Yes, I’m talking about war. Land battles. Circles drawn thick.

Today, a pagan holiday adopted by an Abrahamic religion in a manner that can make the day twinkle, though some may oppose this sentiment, my dear favorite interlocutor and I went for a walk on a snowy road. Soon we noticed droplets of blood along the way, every few feet, red on the white. First suspicion: a nosebleed. Now, thinking about it, that sounds unlikely – wouldn’t you notice and stop it? Later suspicion: an injured animal, forest animal. Or maybe someone’s pomegranate juice leaking? But in droplets like that? And bright on the snow’s surface like that? In between, I have a deep reverb movie vision of a man stomping out of the woods crazy and murderous. Fortunately, none such appears. We couldn’t quite tell where the blood droplets started or stopped. There were gaps. There was never a lot (of blood, juice, or sign of something, whatever it was). My strolling companion said she was ignoring it. Baker Brook is so magical in the ice and snow. At one point I thought, should I do something? Not seriously. What would I do?

Our fingers got cold…we’d brought gloves not mittens. Details to chew on like the nails of the nervous. Terrors to ignore like anything you like.

Thinking about my mom all day. Yesterday I had a vision of her insulting a poem of mine, in words first mean, then arrogant. She could be like that. Today I missed her, the only one who would really care about any detail I would share about the two grandsons we gave her; how she loved me and needed me, more and more, til her end, which she fought so furiously as the cancer finished what her many years started – she needed my ear most of all.

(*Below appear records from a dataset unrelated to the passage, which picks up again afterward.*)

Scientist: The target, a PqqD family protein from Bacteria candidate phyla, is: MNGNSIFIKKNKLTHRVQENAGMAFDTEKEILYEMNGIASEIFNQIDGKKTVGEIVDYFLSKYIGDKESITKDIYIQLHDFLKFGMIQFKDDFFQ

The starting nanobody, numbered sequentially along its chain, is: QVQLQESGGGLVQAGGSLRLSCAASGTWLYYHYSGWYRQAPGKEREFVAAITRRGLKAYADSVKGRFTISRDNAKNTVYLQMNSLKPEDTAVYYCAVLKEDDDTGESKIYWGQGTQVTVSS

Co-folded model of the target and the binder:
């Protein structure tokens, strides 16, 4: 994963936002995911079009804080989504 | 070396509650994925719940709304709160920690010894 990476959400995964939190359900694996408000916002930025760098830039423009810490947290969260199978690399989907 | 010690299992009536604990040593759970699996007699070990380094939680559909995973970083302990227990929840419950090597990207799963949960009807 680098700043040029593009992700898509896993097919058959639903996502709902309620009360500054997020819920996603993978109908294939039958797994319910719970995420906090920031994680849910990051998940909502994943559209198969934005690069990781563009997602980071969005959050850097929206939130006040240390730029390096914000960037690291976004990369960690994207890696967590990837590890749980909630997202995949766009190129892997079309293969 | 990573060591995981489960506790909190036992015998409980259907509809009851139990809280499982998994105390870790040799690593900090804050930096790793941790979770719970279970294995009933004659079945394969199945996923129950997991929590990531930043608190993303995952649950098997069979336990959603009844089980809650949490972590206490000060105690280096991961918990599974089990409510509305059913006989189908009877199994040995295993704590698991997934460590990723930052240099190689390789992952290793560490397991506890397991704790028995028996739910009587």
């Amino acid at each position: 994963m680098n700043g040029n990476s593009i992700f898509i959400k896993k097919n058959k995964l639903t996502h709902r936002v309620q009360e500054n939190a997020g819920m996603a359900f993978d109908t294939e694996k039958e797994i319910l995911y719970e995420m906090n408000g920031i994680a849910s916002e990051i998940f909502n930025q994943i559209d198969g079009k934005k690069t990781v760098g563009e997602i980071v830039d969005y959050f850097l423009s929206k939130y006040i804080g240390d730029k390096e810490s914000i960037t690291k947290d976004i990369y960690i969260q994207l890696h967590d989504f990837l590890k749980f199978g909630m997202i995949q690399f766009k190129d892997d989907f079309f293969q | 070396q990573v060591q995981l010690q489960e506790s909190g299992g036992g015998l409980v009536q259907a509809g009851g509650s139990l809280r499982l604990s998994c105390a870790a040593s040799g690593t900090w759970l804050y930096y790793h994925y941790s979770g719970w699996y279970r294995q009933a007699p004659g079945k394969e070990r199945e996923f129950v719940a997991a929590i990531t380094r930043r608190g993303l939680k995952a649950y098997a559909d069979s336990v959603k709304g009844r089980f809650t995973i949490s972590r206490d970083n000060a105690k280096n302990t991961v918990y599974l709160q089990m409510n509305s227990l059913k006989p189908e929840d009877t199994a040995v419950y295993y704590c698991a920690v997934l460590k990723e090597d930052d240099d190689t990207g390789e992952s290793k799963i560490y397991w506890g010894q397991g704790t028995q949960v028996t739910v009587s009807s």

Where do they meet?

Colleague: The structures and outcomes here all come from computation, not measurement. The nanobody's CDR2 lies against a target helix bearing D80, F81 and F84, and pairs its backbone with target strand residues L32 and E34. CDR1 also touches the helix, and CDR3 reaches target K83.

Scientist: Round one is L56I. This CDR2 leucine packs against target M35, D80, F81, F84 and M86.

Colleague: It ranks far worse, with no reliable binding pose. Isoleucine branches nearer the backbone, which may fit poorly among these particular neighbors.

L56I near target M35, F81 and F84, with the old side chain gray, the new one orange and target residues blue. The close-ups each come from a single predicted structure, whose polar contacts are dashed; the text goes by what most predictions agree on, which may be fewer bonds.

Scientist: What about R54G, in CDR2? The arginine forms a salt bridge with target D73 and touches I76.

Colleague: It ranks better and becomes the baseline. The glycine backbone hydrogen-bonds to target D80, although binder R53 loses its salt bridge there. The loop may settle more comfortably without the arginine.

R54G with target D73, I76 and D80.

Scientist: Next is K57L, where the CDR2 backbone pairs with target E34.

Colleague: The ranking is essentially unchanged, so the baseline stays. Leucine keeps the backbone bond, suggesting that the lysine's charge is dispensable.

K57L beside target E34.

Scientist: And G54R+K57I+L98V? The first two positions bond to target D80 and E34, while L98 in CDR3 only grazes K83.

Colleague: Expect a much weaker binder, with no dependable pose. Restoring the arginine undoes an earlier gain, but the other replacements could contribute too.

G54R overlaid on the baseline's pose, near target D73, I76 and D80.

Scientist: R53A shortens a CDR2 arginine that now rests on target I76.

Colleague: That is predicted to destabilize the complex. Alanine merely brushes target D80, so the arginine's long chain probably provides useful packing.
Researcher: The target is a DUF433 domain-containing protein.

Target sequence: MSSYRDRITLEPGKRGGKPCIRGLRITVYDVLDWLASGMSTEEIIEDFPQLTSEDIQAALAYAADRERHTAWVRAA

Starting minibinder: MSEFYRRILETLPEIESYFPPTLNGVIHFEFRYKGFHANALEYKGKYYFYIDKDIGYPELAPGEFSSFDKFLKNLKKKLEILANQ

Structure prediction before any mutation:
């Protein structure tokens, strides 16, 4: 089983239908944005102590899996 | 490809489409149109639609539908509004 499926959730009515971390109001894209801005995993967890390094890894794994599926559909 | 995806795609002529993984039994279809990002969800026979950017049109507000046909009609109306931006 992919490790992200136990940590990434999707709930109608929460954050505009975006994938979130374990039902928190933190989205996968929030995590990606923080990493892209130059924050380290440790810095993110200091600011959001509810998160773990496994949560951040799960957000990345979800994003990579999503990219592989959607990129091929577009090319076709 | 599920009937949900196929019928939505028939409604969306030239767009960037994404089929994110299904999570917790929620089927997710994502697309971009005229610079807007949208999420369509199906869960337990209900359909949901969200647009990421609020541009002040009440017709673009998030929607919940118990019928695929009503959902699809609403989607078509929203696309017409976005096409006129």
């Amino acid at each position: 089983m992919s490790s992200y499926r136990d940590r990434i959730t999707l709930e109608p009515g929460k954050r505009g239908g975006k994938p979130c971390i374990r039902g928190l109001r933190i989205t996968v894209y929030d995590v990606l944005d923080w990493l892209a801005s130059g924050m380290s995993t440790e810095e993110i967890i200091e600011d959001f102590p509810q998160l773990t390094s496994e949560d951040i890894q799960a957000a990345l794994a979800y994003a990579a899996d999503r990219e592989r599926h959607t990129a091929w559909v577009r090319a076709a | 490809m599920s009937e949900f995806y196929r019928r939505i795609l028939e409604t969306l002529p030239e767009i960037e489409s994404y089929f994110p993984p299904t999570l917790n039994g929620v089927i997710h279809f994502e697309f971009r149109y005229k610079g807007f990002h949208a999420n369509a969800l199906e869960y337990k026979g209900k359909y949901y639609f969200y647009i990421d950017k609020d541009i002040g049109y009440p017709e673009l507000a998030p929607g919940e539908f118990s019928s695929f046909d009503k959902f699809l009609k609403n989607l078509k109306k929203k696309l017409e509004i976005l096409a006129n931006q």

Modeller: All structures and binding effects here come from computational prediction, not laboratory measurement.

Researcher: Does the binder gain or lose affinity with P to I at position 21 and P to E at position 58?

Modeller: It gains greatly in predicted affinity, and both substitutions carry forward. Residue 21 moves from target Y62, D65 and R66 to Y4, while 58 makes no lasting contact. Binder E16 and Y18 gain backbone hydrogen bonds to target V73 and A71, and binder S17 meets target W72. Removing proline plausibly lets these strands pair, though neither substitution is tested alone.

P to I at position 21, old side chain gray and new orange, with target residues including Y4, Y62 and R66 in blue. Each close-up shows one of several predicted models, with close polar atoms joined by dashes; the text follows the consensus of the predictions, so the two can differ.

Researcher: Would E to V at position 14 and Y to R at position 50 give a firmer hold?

Today I finished a book by a distant relative of my walking companion (bringing the nonfiction account all that much closer). It was (and is) about a ghetto burnt to hell and the people in the end fighting to their end, because there was nothing better to do, and sometimes it’s better to go down swinging, even killing. That’s a bad fact. Because only rarely do you really know who you’re swinging at. And yet you swing, and sometimes even kill, because in that moment you must.